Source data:
● ● ● ●

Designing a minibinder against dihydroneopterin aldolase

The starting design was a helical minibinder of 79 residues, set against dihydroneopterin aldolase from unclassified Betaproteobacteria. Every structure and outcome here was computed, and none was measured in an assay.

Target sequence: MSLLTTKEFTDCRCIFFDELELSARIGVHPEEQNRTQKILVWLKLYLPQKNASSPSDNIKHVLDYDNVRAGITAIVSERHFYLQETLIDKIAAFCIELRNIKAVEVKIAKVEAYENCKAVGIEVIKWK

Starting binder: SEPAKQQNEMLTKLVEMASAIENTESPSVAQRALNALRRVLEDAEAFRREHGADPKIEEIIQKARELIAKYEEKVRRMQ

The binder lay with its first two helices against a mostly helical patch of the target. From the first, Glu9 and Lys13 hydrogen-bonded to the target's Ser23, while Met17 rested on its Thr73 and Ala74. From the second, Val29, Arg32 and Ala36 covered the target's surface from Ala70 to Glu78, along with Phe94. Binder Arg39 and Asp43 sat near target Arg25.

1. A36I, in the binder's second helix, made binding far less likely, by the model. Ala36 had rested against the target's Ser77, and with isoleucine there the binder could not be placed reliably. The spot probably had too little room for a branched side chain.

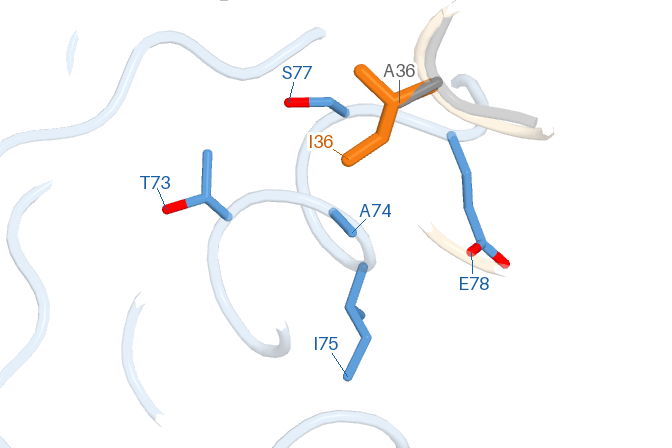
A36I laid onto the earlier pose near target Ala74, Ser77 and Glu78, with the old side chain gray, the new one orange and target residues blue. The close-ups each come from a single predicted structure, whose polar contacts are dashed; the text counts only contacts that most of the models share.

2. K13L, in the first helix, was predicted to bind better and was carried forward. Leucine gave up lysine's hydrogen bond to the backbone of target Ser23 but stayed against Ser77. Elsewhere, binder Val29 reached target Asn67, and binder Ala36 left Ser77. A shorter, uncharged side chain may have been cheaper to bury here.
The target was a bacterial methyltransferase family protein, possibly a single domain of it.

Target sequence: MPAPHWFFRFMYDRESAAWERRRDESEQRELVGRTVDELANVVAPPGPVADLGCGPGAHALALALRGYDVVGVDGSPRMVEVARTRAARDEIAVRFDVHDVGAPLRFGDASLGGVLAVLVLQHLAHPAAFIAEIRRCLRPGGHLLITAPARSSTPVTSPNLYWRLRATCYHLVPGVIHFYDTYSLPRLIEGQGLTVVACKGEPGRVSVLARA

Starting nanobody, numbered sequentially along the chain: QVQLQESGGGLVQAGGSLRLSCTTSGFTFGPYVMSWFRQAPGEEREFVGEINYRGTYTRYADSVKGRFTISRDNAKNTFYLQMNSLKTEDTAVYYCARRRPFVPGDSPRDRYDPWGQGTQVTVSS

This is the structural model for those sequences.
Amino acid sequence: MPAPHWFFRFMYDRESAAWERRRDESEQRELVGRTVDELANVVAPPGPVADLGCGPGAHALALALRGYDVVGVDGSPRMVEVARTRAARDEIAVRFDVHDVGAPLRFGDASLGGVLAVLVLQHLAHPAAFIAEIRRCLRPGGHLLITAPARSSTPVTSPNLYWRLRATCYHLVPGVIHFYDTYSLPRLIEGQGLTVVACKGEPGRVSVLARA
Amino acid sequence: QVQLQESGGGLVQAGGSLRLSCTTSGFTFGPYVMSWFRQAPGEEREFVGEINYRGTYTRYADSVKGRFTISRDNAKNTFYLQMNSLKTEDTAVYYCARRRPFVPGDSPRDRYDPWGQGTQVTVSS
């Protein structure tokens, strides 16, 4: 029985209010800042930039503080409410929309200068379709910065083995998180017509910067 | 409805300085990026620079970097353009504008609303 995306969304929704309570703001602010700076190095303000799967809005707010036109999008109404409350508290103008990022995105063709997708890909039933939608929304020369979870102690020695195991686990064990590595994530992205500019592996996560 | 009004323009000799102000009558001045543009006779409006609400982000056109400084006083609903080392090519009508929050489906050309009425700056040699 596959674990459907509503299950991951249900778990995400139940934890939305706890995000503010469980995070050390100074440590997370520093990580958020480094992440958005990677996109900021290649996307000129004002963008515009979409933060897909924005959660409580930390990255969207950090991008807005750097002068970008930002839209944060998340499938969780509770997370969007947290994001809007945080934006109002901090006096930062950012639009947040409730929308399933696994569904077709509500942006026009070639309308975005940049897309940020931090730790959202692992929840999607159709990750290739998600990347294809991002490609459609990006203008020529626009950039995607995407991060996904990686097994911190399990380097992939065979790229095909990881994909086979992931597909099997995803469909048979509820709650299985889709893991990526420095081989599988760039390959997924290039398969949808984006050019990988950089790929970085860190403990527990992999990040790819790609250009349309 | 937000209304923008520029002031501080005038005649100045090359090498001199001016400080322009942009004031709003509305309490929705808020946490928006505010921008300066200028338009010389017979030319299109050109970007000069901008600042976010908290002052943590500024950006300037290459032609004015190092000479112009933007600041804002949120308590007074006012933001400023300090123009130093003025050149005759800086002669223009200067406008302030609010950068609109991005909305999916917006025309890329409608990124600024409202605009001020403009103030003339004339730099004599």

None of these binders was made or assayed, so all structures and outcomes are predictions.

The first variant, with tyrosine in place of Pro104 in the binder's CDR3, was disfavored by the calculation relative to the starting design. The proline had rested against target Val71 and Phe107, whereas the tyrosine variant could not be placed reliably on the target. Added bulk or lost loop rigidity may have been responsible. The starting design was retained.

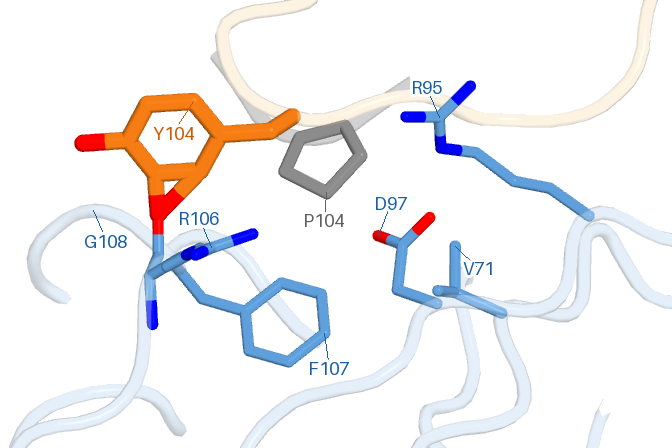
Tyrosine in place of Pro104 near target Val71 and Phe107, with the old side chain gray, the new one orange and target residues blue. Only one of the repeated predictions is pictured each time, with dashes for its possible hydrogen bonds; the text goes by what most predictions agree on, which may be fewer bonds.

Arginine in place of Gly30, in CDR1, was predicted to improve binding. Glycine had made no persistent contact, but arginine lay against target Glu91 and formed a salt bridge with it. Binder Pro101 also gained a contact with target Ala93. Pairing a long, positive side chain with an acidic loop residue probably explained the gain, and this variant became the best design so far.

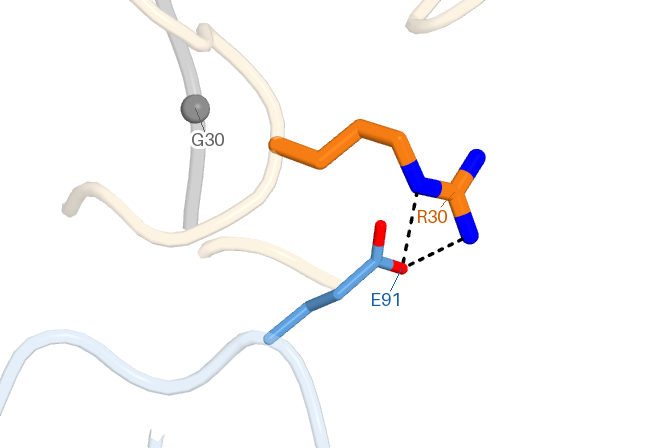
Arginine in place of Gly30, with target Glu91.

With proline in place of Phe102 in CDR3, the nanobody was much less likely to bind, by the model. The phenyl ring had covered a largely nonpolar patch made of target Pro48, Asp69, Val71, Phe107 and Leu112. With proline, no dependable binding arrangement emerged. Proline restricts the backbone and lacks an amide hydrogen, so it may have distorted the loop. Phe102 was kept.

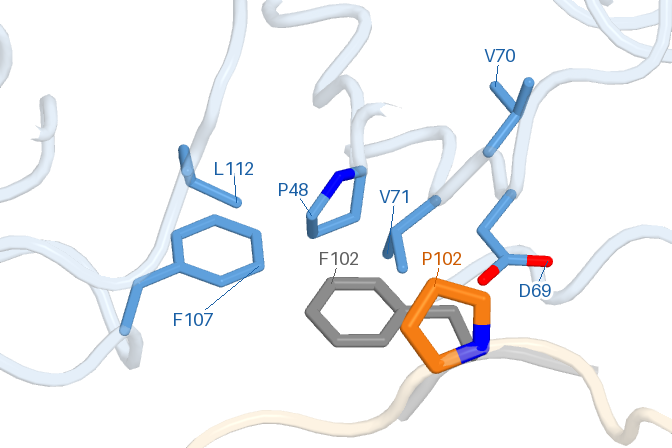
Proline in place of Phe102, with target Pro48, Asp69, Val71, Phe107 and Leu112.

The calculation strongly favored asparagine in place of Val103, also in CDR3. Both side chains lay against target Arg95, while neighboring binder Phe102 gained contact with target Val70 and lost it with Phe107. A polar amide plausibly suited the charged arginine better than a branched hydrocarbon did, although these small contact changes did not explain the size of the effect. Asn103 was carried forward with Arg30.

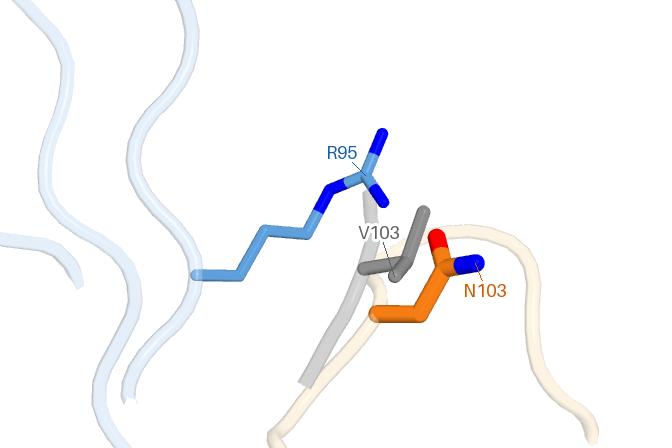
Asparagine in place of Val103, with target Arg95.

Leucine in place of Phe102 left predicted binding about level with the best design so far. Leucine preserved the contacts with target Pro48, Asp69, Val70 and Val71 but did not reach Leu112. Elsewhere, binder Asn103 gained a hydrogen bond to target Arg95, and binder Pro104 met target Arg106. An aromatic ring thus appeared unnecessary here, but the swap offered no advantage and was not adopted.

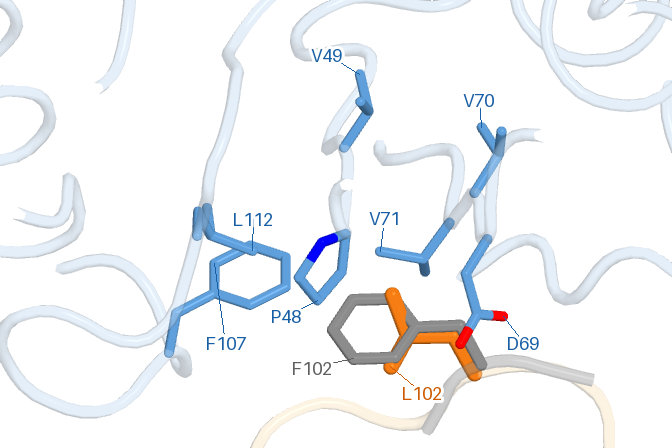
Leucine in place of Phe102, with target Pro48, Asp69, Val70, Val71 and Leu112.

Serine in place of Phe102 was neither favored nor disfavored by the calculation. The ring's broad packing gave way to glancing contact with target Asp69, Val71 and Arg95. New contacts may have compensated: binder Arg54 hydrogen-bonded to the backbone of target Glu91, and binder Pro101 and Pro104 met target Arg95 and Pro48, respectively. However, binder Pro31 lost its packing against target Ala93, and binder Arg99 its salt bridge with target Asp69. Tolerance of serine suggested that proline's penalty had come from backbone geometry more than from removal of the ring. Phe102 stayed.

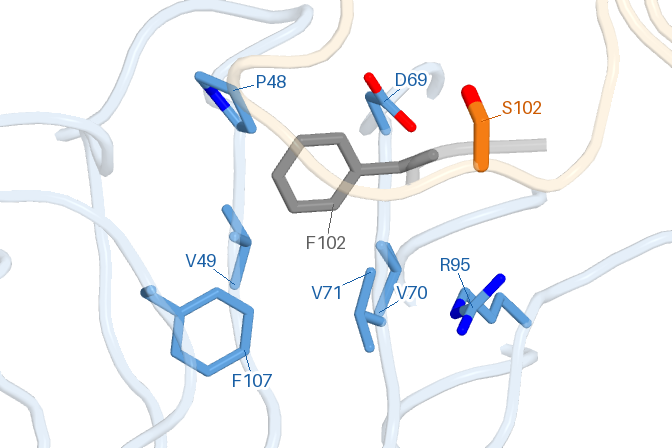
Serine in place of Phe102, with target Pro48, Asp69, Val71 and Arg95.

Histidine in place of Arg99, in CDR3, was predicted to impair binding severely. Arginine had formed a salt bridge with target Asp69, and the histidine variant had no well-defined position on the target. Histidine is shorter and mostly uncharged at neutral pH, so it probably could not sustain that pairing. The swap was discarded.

● ● ● ●

Could you return all lines from the data above that contain the string "best"?

Arginine in place of Gly30, in CDR1, was predicted to improve binding. Glycine had made no persistent contact, but arginine lay against target Glu91 and formed a salt bridge with it. Binder Pro101 also gained a contact with target Ala93. Pairing a long, positive side chain with an acidic loop residue probably explained the gain, and this variant became the best design so far.
Leucine in place of Phe102 left predicted binding about level with the best design so far. Leucine preserved the contacts with target Pro48, Asp69, Val70 and Val71 but did not reach Leu112. Elsewhere, binder Asn103 gained a hydrogen bond to target Arg95, and binder Pro104 met target Arg106. An aromatic ring thus appeared unnecessary here, but the swap offered no advantage and was not adopted.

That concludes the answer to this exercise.